Blog H Balance

Cours de self-défense à Strasbourg : que doit-on réellement apprendre la première année ?

Cours de self-défense pour adultes à H Balance Studio à Strasbourg Neudorf, avec l’instructeur expliquant un exercice au groupe.

Lorsqu’on cherche à apprendre à se défendre à Strasbourg, on rencontre rapidement des offres très différentes : boxe, MMA, Jiu-Jitsu Brésilien, Judo, Krav Maga, Wing Chun, self-défense…

Toutes ces pratiques peuvent développer des compétences intéressantes. Mais elles ne poursuivent pas nécessairement le même objectif.

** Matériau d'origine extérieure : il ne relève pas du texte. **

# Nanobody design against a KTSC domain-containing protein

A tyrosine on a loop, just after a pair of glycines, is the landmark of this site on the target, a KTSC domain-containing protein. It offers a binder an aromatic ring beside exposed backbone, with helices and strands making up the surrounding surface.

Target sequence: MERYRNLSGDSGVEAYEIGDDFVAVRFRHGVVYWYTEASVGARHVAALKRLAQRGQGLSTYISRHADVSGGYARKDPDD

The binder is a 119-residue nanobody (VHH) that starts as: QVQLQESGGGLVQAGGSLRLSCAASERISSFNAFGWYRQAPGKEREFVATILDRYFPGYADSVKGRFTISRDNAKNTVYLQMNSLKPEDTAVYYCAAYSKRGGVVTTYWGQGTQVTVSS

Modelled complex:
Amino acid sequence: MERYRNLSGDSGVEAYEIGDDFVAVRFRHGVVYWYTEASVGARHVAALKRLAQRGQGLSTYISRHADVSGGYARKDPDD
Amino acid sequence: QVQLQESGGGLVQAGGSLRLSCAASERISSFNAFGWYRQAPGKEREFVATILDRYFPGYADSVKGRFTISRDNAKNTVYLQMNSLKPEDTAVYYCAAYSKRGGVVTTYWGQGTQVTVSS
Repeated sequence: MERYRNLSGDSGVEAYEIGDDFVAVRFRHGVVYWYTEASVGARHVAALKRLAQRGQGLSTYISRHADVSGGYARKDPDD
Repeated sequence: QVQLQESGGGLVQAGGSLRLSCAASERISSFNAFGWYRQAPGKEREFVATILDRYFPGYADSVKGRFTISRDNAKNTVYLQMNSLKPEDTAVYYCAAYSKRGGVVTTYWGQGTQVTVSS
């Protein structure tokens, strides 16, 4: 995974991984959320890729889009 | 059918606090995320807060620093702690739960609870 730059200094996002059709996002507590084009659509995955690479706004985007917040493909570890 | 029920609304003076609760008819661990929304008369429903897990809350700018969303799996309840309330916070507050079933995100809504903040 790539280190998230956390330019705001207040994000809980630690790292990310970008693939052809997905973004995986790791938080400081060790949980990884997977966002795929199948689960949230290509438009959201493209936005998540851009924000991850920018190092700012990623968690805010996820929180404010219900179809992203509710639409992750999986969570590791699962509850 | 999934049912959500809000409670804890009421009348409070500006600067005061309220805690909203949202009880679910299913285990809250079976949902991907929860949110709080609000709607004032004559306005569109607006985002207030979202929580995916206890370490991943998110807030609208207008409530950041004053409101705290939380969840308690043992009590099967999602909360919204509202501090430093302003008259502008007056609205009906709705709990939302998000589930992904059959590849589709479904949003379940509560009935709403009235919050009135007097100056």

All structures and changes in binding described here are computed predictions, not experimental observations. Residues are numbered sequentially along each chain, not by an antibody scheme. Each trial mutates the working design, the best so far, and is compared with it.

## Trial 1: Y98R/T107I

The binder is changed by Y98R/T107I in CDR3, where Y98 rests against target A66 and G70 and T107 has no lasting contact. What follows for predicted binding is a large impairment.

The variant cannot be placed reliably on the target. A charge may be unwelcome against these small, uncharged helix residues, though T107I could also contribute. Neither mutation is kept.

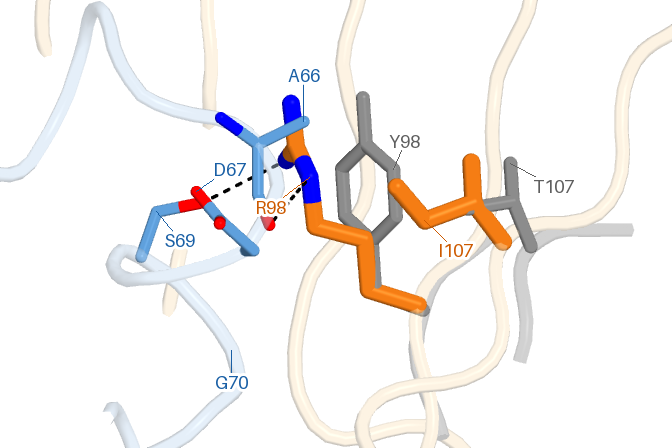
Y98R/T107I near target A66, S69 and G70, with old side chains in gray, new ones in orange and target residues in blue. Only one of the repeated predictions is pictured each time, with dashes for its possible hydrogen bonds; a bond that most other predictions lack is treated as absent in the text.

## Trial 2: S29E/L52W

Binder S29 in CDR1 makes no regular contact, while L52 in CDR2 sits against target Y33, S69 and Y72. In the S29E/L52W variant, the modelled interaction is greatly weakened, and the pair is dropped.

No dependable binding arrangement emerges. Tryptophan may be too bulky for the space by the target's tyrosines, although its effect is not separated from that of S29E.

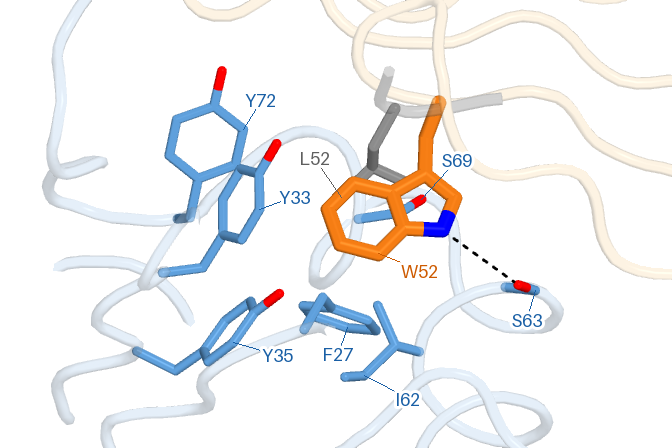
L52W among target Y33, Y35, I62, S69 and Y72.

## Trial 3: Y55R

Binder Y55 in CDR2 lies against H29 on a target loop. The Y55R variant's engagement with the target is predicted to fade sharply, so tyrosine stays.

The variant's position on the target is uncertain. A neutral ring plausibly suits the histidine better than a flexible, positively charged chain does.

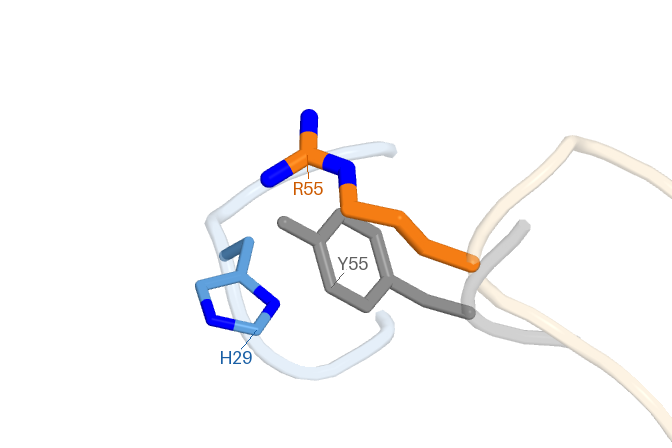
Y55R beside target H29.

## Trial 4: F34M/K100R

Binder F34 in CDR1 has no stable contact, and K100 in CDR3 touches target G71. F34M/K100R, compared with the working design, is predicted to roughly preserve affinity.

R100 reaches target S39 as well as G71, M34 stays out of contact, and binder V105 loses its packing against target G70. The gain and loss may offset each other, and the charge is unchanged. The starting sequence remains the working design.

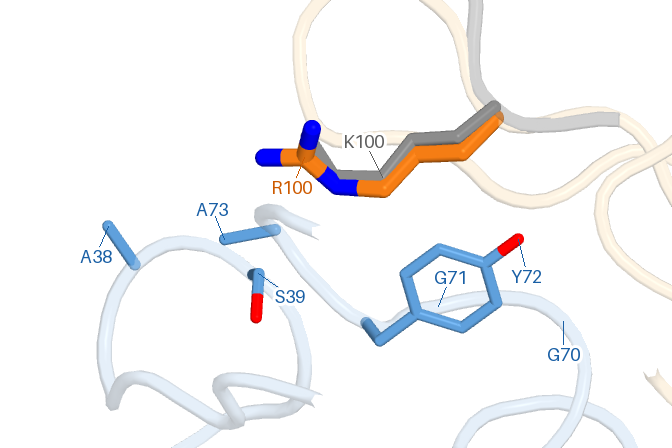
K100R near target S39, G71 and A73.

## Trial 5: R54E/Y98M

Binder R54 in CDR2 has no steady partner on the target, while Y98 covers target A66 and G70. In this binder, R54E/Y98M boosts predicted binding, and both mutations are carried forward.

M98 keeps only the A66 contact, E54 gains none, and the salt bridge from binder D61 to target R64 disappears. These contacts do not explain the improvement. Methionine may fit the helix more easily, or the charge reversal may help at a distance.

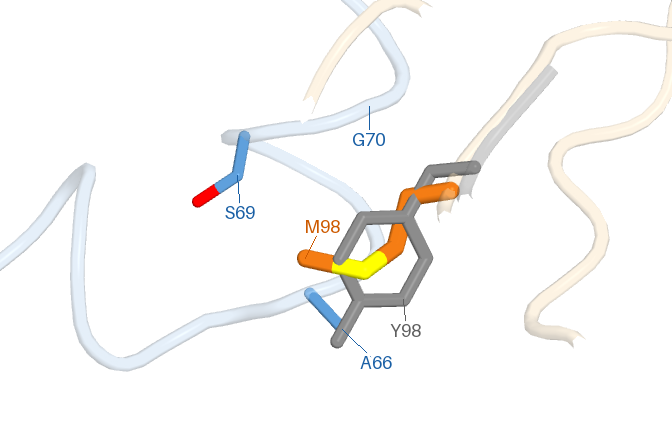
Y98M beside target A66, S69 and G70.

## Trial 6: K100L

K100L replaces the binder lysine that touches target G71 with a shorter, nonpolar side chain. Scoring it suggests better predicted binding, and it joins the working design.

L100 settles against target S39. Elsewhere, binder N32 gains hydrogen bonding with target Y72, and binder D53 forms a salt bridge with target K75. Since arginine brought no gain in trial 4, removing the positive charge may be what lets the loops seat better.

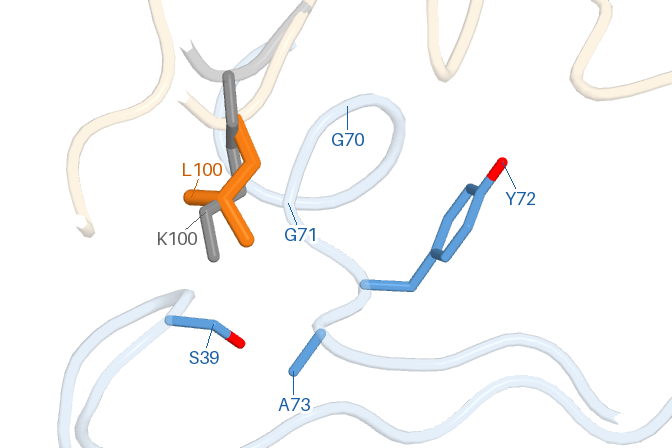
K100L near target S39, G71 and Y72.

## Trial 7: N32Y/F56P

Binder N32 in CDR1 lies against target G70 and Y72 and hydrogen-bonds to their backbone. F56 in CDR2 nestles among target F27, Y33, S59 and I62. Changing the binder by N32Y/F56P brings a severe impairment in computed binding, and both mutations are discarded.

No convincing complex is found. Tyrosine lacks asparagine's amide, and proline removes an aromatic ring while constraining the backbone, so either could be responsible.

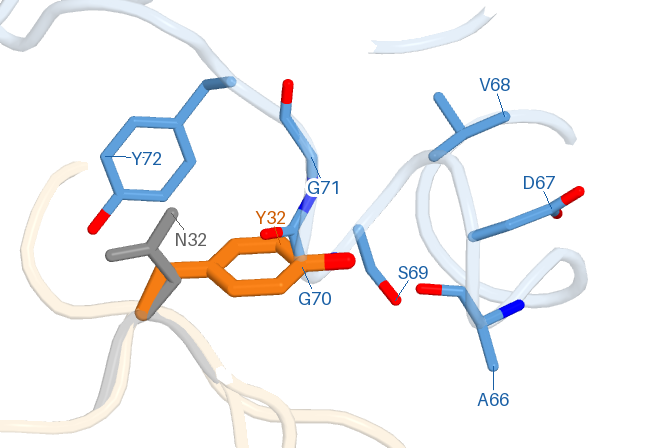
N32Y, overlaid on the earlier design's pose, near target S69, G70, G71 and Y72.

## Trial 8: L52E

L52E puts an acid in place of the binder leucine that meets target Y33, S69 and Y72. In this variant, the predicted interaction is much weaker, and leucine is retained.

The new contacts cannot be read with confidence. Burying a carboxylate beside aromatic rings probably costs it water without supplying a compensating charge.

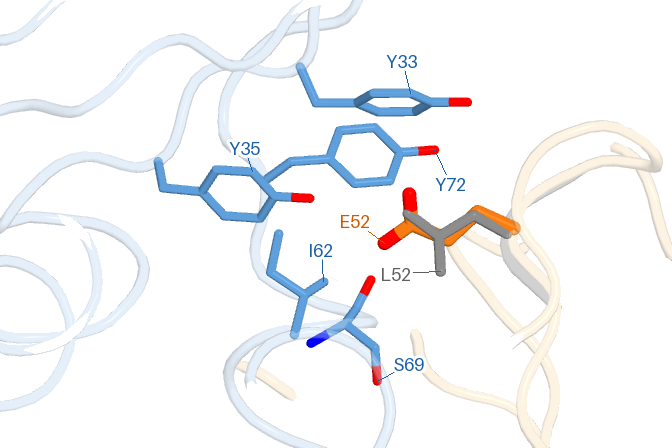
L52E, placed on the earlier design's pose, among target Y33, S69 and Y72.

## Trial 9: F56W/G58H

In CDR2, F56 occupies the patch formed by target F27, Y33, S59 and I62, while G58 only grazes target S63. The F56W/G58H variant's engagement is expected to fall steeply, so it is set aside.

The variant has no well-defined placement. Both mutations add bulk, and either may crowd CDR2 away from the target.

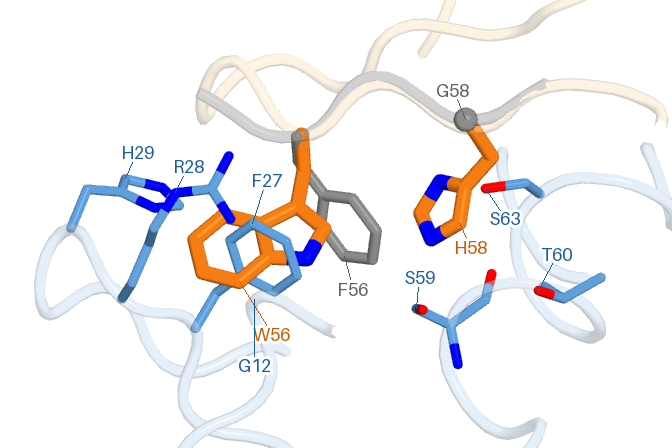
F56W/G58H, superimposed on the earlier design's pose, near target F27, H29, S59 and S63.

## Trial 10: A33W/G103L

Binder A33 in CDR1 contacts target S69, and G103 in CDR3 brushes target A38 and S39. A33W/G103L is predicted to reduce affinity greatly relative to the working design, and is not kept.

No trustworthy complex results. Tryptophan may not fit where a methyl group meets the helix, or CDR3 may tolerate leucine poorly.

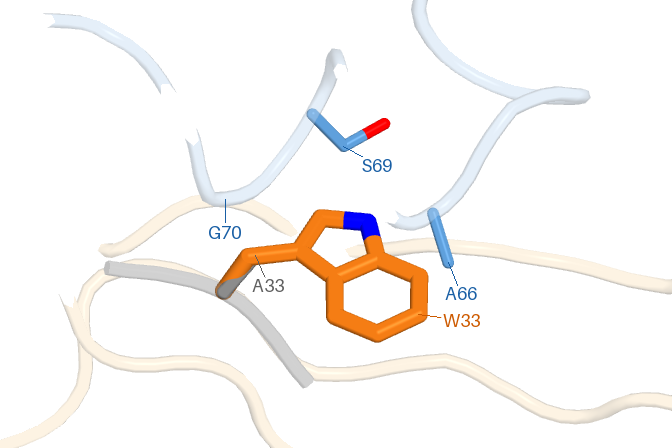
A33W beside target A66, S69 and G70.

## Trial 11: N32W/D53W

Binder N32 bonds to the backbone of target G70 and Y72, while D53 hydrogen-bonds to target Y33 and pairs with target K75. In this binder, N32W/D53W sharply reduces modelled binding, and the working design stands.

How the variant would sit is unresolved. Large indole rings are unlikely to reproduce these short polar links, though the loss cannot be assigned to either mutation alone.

C’est là qu’une distinction devient importante : un sport de combat, un art martial et un système de défense personnelle peuvent partager énormément de choses sans être exactement la même chose.

Cette différence ne signifie pas qu’une approche serait supérieure aux autres. Elle signifie surtout qu’avant de choisir une pratique, il faut savoir ce que l’on souhaite réellement développer.

Au H Balance Self-Defense System à Strasbourg, notre objectif principal est clairement défini : la protection personnelle civile. Le combat constitue donc une partie essentielle de l’apprentissage, mais il est replacé dans un contexte plus large.

Un sport de combat apprend réellement à combattre

Il faut commencer par éviter un malentendu fréquent.

Présenter les sports de combat comme des pratiques uniquement sportives, sans intérêt pour la défense personnelle, serait une erreur.

Un boxeur apprend réellement à frapper quelqu’un qui essaie lui aussi de le frapper.

Un judoka apprend à déséquilibrer et projeter un partenaire qui résiste.

Un pratiquant de Jiu-Jitsu Brésilien apprend à contrôler, sortir de positions difficiles et combattre au sol contre quelqu’un qui connaît également ces techniques.

Cette confrontation à une opposition réelle et progressive est extrêmement importante.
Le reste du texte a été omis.